Özellikle Türkiye’deki 1950’ler sonrası başlayan köyden kente göçler, 1990’lı yıllarda doyuma ulaşmıştır. İster tam, isterse eksik kentleşme süreci sonunda Türkiye’de yerel ve bölgesel kültürel farklar gün geçtikçe azalmış ve hatta neredeyse homojen bir hale gelmiştir. Bu homojenliği sağlayan ana unsur ise; yerel ve küresel kapitalizmin oluşturduğu kent kültürü içinde aynı sosyal ortamda yaşayan, eğitim alan, çalışan insanlar arasındaki kültürel benzerliklerin çoğalmasıdır. Dünyada özellikle batı eksenli kültürlü toplumlarda( Türkiye de dâhil) aile yapıları ve evlerin iç düzenleri birbirine benzer hale gelmiştir.

Türkiye özelinde ama genelde de dünya üzerinde farklı kültürden gelen insanlar, gittikçe artan ortak müştereklikler sayesinde çok kolayca ve uyum içerinden sürüp giden evlilikler yapabilmektedir.

Ama ancak her şeye rağmen, uyumlu bir evliliğin sürdürülmesi için olmazsa olmaz bazı zorunluluklar da bulunmaktadır. Bu zorunluluklar veya asgari müştereklere uymak kaydıyla dünyanın en büyük kariyeri mutlu bir yuva kurmaktır.

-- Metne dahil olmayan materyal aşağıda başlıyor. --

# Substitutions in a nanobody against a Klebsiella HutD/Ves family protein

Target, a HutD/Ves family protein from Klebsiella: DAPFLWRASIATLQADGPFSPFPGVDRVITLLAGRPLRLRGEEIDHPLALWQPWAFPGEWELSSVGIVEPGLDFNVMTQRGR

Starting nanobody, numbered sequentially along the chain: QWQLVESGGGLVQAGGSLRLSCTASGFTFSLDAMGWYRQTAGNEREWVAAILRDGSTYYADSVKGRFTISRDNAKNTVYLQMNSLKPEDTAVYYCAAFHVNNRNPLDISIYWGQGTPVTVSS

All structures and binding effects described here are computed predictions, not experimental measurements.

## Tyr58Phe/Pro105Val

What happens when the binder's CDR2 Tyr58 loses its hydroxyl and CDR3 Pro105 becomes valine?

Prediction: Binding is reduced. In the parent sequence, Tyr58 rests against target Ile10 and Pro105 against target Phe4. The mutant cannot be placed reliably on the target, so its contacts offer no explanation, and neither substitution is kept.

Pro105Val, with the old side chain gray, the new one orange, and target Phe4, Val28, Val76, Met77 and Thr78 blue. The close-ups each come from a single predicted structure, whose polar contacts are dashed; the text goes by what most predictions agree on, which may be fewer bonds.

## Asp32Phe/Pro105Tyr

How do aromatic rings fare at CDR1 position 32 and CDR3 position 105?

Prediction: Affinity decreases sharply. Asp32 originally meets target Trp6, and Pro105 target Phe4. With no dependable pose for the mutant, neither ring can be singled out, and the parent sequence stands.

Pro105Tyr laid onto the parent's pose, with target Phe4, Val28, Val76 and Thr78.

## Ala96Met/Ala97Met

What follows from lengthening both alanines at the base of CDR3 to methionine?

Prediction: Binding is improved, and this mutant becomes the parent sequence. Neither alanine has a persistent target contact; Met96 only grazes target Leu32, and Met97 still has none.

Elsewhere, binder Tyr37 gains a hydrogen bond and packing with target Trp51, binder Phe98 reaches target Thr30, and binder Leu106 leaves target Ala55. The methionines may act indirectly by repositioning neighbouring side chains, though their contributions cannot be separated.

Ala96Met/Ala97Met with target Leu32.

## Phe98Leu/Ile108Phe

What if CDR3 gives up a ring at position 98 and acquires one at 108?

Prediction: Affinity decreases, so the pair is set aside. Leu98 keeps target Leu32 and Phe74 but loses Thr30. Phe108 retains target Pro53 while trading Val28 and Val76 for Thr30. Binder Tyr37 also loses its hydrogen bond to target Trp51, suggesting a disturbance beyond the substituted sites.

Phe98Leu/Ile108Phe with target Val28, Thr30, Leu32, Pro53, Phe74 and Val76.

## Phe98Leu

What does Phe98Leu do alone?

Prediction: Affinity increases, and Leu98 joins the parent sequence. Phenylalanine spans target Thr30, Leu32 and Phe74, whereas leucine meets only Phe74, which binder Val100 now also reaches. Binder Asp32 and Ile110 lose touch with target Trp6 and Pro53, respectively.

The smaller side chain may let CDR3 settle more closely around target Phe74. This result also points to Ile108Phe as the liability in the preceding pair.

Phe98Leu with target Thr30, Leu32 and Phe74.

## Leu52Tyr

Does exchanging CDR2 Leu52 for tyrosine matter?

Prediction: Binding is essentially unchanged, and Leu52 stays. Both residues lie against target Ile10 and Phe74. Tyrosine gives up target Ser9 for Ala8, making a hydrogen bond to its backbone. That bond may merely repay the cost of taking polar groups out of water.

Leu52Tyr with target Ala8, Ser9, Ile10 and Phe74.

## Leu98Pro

İyi bir aile iletişimi ağı içerinde mutlu bir yuva kurmanın olmazsa olmaz kuralları;

  1. Karşılıklı hoşgörü ve anlayış,

  2. Sevgi ve saygı,

  3. Güven ve sadakattir.

Son söz; mutlu bir yuvada bahar mevsimi hiç bitmez, dost sohbetleri hiç esilmez.